Task brief
Please repeat the lines below exactly. Begin with the line containing "How does short, neutral" and go on through the line containing "What does removing".

Stored data:

════════════════

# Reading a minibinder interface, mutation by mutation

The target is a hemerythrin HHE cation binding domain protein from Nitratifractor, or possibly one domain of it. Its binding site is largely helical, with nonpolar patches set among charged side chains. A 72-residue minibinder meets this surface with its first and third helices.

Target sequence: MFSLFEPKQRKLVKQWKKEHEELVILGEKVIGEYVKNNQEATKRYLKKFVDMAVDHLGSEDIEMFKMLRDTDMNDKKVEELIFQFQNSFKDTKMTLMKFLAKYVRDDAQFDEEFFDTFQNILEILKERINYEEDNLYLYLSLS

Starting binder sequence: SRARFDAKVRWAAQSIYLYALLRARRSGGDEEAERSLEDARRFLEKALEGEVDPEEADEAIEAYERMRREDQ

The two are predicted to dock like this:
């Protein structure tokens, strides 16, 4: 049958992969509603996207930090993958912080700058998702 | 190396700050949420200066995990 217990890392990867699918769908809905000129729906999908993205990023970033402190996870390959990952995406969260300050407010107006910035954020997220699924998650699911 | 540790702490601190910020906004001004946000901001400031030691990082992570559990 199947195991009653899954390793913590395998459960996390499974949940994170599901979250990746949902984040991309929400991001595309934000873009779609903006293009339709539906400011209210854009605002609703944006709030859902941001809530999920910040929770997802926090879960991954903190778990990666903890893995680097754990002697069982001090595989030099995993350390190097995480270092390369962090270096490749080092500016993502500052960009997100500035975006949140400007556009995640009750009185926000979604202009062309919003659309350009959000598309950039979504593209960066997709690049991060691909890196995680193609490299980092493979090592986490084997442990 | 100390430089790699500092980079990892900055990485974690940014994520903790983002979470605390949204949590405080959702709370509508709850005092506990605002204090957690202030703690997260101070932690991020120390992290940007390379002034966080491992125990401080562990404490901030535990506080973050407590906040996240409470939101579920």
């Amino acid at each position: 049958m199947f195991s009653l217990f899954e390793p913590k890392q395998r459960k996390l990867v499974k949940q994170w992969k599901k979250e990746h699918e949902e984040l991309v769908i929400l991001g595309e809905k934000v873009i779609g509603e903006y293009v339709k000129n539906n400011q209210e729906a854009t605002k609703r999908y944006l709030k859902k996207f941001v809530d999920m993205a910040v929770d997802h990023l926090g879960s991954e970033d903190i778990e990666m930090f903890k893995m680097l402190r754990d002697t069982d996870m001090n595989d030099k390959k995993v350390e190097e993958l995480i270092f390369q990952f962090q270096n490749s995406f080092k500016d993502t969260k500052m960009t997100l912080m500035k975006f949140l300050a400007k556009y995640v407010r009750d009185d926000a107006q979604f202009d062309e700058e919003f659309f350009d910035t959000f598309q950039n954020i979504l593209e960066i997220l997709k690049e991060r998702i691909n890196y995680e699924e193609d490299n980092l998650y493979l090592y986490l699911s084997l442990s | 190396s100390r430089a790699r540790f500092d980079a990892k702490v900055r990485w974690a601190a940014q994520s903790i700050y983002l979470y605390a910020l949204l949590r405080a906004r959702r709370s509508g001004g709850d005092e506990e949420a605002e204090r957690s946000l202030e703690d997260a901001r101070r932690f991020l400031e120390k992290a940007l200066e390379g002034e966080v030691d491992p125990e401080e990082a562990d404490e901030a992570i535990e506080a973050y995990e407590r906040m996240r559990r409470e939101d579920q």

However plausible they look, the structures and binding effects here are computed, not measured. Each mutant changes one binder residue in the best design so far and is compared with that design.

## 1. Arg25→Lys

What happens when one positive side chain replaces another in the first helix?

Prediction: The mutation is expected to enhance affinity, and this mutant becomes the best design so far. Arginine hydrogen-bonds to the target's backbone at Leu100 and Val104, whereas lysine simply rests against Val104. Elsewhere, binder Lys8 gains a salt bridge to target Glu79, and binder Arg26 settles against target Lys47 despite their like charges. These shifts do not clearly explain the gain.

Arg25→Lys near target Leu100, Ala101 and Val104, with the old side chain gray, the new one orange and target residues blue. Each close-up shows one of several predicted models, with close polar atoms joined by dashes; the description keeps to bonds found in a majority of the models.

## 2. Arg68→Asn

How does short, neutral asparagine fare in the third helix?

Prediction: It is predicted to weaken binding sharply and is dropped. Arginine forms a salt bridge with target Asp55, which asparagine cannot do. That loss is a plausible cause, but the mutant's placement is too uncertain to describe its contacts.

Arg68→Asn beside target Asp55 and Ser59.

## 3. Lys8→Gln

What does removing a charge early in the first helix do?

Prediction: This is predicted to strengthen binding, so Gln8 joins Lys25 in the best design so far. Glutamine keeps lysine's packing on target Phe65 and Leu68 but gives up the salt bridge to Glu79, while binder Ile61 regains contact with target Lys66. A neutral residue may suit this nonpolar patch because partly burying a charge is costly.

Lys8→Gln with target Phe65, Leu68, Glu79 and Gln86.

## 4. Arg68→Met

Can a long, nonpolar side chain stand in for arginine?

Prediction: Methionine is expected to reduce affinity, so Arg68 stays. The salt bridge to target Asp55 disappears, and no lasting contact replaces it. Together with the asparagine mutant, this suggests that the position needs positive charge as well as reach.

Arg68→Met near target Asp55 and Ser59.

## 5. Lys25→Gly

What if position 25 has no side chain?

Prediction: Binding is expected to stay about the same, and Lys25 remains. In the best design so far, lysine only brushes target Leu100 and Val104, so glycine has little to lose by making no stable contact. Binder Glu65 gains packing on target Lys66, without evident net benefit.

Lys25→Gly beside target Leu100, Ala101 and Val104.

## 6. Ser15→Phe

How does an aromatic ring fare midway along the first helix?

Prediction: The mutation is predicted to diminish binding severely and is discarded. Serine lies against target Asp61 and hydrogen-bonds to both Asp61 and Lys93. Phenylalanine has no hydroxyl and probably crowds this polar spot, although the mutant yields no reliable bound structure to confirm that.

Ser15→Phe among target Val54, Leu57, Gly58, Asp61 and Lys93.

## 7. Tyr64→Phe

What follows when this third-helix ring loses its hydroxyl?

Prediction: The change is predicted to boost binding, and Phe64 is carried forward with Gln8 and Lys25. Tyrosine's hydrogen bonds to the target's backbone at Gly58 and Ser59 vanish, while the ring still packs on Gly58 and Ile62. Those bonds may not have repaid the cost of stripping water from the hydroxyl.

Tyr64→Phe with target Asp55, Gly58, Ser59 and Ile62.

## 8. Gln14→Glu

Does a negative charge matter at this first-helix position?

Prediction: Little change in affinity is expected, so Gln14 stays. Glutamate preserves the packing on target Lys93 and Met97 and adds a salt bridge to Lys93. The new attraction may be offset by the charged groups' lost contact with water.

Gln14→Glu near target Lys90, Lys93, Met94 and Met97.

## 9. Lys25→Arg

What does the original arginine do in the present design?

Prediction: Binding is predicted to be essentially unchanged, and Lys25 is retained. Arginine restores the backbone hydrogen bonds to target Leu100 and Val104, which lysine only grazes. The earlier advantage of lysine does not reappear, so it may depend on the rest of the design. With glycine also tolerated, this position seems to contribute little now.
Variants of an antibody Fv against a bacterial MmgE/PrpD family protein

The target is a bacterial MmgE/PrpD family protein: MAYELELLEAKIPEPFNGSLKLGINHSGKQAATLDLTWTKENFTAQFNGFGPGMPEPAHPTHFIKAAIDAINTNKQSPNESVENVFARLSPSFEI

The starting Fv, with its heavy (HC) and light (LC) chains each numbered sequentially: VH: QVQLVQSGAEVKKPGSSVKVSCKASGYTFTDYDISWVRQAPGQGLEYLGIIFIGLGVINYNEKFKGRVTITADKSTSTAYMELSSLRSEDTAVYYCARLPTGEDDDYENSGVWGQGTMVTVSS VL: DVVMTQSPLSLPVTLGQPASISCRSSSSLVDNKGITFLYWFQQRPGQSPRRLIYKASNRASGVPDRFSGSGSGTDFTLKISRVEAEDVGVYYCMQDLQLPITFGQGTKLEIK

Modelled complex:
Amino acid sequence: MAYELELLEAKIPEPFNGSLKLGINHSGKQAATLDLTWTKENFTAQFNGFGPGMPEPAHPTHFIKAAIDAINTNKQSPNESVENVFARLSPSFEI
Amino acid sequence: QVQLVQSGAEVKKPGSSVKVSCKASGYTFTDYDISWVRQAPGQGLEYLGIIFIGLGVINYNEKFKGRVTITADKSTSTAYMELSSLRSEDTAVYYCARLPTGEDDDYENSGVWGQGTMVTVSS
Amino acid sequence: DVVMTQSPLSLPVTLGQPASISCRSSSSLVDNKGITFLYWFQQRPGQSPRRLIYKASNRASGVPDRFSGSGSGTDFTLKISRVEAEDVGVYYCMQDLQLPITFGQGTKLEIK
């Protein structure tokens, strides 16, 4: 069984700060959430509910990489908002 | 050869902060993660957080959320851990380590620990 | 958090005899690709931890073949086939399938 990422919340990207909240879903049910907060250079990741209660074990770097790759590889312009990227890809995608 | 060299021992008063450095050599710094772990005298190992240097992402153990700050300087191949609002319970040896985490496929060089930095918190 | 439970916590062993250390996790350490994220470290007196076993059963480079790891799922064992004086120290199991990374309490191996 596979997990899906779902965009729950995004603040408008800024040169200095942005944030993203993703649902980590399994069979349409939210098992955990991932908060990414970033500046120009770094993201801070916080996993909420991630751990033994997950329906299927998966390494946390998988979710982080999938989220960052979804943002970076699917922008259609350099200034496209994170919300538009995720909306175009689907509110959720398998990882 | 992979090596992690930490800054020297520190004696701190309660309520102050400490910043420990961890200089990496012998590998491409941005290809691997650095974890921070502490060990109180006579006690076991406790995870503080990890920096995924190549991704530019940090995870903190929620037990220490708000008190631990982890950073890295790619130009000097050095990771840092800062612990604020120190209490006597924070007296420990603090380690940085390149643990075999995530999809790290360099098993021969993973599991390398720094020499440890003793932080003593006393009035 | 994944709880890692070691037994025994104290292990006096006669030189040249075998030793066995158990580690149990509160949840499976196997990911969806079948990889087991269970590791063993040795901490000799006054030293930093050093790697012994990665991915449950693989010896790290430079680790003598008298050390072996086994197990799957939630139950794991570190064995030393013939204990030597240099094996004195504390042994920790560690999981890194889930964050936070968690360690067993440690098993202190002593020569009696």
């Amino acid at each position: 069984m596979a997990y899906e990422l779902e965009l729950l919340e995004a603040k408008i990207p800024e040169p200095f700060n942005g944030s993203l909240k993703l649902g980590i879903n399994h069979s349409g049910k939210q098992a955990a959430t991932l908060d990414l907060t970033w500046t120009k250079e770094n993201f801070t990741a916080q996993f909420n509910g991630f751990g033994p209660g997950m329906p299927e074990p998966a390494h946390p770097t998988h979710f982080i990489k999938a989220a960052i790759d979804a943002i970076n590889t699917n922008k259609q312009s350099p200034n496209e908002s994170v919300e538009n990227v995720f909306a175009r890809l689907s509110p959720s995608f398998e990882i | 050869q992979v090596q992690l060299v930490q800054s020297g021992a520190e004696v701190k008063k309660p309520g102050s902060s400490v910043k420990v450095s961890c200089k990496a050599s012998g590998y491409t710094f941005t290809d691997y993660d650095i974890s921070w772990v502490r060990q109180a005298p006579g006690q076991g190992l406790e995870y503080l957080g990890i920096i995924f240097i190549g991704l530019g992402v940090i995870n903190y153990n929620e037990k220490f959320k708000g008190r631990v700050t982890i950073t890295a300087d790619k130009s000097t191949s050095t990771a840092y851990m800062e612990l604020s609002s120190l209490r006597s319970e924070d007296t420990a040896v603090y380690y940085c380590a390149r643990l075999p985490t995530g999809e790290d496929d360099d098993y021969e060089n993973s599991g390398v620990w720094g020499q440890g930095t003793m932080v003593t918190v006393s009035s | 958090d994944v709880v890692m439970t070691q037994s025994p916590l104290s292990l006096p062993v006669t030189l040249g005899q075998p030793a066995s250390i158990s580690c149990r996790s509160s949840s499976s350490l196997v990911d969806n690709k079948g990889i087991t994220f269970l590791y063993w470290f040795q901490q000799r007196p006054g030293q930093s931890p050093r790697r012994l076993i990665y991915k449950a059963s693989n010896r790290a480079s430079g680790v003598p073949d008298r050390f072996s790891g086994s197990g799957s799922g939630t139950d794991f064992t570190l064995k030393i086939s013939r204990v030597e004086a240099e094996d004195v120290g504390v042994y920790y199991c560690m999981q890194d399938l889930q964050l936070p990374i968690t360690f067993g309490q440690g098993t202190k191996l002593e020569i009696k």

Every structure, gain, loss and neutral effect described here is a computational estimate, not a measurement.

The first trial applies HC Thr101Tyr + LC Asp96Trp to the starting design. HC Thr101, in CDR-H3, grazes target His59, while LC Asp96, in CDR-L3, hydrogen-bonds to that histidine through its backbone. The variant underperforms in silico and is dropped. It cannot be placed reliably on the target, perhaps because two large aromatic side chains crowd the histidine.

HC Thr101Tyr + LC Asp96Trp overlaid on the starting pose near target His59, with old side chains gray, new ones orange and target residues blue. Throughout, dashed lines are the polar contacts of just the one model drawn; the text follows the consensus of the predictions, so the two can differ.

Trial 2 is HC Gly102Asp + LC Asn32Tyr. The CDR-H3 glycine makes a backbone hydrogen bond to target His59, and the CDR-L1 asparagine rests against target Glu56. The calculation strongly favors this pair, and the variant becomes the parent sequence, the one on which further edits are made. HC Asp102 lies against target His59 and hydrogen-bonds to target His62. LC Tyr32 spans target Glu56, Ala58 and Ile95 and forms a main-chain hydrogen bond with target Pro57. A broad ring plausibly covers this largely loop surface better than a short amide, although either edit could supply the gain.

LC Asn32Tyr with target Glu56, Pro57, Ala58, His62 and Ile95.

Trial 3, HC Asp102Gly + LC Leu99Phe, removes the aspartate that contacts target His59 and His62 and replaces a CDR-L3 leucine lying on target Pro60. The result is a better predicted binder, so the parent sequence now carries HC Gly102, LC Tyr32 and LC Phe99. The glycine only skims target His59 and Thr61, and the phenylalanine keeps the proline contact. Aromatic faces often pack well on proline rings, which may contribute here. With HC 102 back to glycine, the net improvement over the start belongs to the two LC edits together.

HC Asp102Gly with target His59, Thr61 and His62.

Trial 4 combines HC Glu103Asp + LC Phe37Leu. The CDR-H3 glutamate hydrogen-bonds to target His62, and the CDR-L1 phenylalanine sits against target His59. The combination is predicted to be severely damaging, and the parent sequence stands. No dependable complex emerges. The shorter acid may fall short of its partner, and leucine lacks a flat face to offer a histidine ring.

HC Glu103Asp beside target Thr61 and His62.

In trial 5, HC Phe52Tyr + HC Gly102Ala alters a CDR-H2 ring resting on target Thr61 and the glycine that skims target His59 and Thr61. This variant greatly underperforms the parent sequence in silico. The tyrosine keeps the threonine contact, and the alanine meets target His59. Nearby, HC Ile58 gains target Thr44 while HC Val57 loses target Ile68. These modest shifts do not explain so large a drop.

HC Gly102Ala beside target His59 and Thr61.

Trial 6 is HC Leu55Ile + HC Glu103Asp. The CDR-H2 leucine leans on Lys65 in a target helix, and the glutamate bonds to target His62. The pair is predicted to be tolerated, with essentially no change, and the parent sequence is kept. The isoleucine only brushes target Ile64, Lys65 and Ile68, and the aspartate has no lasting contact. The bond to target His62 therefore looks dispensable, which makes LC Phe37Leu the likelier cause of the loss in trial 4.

════════════════

Task solution
How does short, neutral asparagine fare in the third helix?

Prediction: It is predicted to weaken binding sharply and is dropped. Arginine forms a salt bridge with target Asp55, which asparagine cannot do. That loss is a plausible cause, but the mutant's placement is too uncertain to describe its contacts.

Arg68→Asn beside target Asp55 and Ser59.

## 3. Lys8→Gln

What does removing a charge early in the first helix do?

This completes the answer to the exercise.